A turn back to pre-25 July is impossible, and even if it were possible, it would not be wise. In this context, one of the possible way-out-scenarios could be:
By September 24th, the president appoints a capable person to lead the government.
One week after, the president establishes a commission of experts to produce a consensus charter and a policy framework for development and recovery and presents them to the parties and the civil society organizations to sign;
Within the same deadline, upon consultation with the major political parties and civil society organizations, he establishes a committee formed from the political parties and civil society organizations and activists to monitor and evaluate the reform’s advancement.
By mid-October, the president presents a refinement to the law of the constitutional court to make it in line with the rule of law’s international standards and add articles that guarantee strict deadlines to all the players to give their appointments; otherwise, they lose their nominations. Then, he appoints his four members and gives a one-time deadline of one week to the political parties represented in the government to appoint the parliament’s four members and the same deadline to the judicial council.
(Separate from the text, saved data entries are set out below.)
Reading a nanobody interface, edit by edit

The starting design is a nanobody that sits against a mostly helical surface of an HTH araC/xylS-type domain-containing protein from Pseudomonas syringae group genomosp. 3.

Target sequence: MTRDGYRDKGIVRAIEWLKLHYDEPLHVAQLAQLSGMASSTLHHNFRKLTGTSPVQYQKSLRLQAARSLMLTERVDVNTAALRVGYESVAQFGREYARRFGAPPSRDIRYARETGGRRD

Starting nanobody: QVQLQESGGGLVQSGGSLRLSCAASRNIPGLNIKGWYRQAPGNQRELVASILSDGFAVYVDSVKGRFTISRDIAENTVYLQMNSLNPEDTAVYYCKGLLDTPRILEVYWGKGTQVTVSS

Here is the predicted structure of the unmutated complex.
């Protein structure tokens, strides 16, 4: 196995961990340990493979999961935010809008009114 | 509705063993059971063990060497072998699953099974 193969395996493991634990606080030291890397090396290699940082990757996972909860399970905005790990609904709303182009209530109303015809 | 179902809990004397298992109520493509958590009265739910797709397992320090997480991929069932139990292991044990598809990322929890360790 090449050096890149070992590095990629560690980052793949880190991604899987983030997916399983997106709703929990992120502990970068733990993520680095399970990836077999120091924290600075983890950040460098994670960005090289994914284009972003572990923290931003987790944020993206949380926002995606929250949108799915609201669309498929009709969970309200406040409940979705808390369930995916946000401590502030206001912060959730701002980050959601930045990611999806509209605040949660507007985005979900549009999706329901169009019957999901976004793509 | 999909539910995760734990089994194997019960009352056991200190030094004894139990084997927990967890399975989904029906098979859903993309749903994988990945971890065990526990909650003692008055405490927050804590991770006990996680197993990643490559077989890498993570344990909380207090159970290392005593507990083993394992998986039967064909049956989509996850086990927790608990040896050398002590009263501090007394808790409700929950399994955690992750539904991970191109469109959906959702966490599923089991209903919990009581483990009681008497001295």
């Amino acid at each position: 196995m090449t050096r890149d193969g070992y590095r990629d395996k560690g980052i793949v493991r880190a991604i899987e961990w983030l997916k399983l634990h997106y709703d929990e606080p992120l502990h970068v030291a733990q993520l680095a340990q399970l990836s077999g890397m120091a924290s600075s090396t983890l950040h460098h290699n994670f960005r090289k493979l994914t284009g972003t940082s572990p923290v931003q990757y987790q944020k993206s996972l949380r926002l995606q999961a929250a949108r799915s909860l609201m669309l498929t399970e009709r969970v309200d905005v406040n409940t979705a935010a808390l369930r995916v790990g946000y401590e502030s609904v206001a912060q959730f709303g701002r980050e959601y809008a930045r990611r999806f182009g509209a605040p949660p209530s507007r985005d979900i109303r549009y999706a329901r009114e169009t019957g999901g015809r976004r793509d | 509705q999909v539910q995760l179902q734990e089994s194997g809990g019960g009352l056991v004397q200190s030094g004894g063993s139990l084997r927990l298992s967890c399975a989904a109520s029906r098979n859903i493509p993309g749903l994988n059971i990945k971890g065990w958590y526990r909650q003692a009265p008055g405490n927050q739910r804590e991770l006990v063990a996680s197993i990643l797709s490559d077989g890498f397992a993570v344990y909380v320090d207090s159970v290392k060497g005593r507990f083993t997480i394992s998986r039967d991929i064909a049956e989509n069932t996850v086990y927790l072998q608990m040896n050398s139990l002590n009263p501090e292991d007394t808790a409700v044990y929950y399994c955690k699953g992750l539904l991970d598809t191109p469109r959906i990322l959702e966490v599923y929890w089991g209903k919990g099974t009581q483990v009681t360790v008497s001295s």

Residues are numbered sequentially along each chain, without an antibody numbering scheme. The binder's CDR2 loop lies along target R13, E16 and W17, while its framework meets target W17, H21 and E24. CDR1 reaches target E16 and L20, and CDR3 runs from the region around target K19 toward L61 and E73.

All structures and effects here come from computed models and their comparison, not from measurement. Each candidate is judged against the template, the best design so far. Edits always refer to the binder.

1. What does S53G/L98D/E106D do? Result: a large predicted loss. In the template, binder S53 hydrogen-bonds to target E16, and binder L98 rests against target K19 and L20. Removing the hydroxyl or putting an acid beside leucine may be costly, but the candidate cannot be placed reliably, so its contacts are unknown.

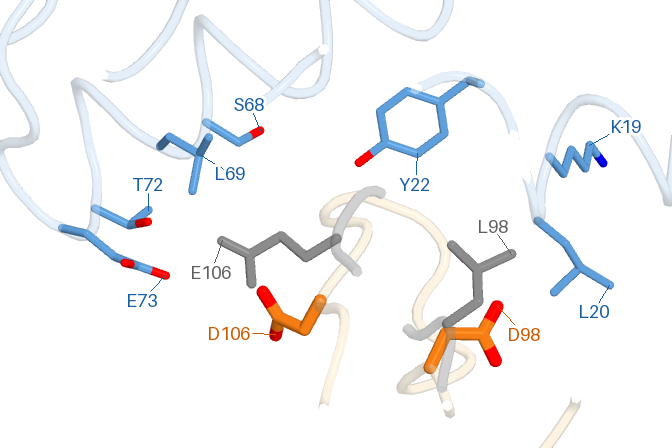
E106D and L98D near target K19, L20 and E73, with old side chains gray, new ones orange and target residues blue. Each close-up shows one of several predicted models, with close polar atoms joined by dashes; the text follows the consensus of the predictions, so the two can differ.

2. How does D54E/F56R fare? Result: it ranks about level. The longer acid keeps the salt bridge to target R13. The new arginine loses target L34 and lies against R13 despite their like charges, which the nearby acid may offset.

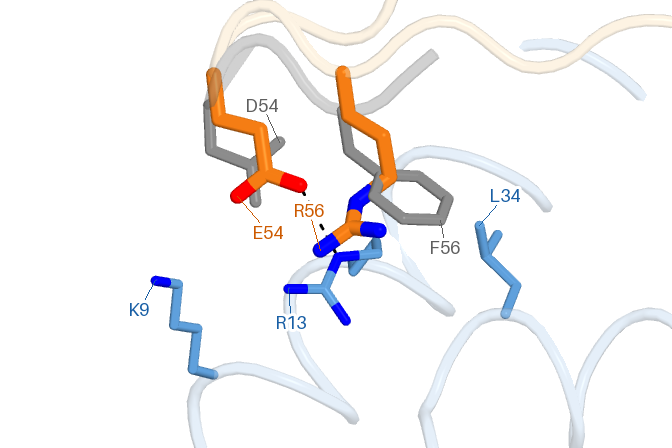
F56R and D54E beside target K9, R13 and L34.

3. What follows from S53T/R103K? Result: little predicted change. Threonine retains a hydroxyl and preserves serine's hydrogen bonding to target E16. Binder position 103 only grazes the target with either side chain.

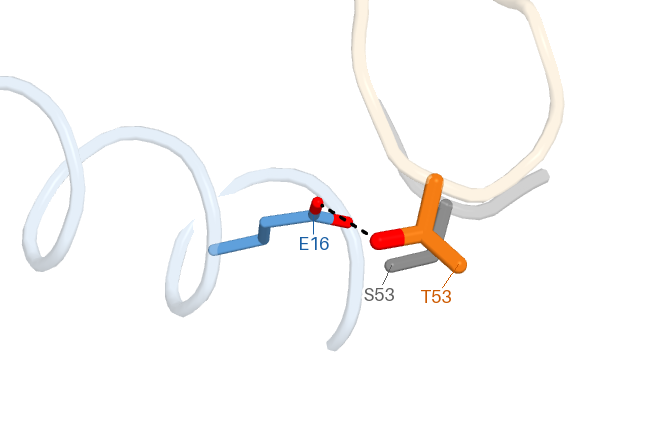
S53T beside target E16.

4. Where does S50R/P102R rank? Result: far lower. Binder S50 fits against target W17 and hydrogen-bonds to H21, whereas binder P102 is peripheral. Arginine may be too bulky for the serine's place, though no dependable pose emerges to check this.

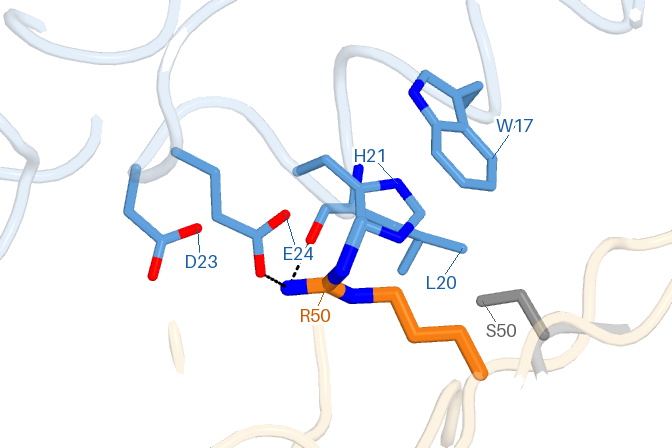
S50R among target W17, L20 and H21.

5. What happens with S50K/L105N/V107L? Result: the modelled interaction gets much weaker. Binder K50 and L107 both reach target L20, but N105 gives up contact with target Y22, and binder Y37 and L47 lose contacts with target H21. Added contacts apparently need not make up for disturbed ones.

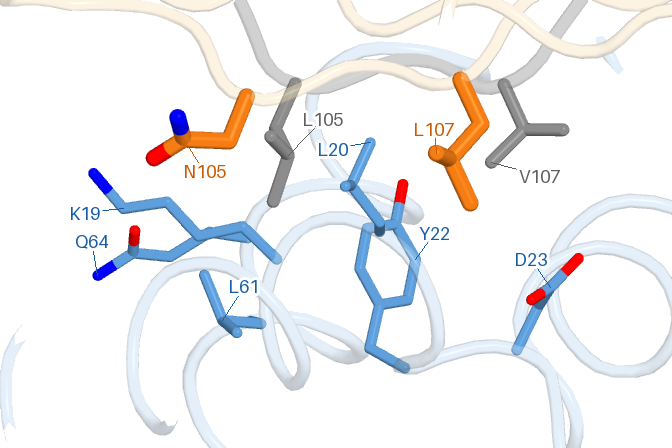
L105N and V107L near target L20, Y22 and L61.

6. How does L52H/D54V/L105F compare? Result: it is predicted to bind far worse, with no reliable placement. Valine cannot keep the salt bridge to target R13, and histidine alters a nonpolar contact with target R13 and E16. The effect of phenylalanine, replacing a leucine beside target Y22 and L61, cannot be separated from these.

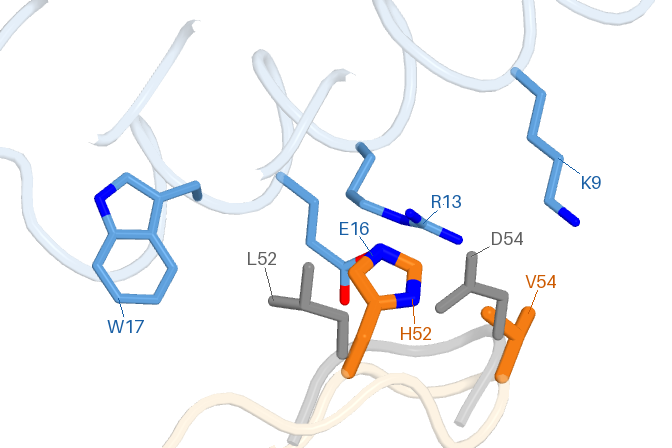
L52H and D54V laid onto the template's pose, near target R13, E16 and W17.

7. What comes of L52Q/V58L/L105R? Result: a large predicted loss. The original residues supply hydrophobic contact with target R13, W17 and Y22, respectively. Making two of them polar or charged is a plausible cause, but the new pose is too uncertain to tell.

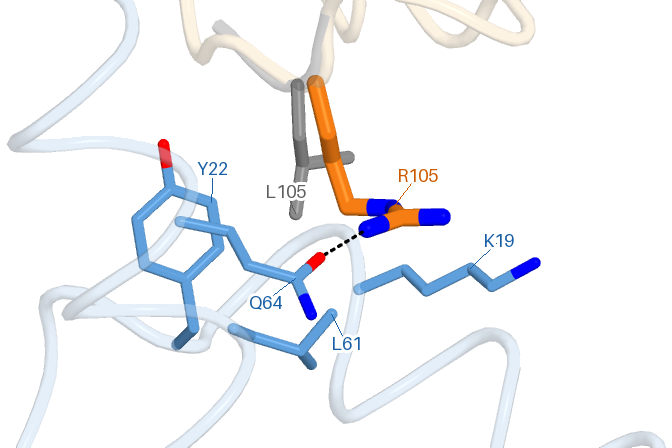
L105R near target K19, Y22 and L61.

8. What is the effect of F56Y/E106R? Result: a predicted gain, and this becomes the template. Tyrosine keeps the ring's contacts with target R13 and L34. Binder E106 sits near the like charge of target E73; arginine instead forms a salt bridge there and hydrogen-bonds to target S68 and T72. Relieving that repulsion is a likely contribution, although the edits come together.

The candidates should be among the national figures known for their integrity and efficiency, who made significant contributions within their area of expertise, equipped with international recognition and exposure.
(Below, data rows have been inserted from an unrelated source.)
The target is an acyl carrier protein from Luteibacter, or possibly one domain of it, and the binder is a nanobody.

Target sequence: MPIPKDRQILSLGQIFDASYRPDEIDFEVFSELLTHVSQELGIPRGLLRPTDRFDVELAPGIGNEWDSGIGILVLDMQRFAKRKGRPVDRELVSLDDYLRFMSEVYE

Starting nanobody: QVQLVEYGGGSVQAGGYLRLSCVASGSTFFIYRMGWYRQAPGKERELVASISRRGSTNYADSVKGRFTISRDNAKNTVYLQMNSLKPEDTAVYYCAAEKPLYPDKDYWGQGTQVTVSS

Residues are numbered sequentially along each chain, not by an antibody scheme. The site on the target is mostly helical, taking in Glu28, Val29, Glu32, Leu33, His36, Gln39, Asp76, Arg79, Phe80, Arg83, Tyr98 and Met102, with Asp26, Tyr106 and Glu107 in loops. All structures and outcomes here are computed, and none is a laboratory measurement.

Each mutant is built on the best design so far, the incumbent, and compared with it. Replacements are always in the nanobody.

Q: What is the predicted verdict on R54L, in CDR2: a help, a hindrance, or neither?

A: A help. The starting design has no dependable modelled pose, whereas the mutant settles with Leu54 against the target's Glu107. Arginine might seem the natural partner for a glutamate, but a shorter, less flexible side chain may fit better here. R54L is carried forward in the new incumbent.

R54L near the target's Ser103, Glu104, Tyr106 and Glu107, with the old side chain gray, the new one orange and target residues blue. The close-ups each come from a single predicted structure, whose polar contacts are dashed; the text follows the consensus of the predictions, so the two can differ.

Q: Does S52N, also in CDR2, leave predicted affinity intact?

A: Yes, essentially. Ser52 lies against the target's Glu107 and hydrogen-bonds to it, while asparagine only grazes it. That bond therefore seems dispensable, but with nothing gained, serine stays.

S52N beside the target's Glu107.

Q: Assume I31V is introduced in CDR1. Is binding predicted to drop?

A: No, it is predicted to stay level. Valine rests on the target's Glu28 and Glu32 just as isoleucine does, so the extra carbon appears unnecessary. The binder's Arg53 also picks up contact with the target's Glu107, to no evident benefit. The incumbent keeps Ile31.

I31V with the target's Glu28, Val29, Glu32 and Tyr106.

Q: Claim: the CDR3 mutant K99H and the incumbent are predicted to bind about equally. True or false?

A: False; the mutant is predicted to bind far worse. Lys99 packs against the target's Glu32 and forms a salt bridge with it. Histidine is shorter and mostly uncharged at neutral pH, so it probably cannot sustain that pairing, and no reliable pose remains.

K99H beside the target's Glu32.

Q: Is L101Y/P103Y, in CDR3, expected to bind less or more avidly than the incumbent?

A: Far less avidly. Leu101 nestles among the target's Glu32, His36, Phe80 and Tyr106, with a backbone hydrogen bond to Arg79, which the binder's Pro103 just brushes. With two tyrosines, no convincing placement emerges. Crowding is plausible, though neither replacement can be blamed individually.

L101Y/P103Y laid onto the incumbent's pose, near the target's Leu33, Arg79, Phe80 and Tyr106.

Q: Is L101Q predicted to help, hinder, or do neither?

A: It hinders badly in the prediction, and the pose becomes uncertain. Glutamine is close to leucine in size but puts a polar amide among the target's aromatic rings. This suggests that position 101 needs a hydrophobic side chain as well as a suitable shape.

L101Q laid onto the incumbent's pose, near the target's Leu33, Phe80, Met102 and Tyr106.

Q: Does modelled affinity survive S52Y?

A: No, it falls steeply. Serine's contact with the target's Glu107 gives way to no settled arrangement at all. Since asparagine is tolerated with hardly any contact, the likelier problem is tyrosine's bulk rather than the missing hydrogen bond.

On October 15th, the consensus pact gets signed by all the political parties to guarantee political settlement, and the policy framework of development and recovery gets approved by them.
The next day the parliament gets back to work, except for the accused members in cases before the judiciary. The parliament should come back to operation with a clear parliamentary agenda to assure the overhaul of the legal framework and the achievement of the needed reforms.
The policy framework for development and recovery could focus on legal and constitutional reforms, judicial reform, security sector reform, a political parties’ law favoring intraparty democracy and accountability, and maybe a rationalized electoral law. The socio-economic reforms, such as healthcare, land reform, public sector reform, agri-environment climatic measures, and the development of urban planning, electrification, clean water, and housing, in several regions of the country, all should be urgently considered on the parliament reforms’ agenda.
All these measures conform to the 2014 constitutional legitimacy, with no twisted interpretations that power a party at the expense of another, which should be the prime concern of Tunisia at this point.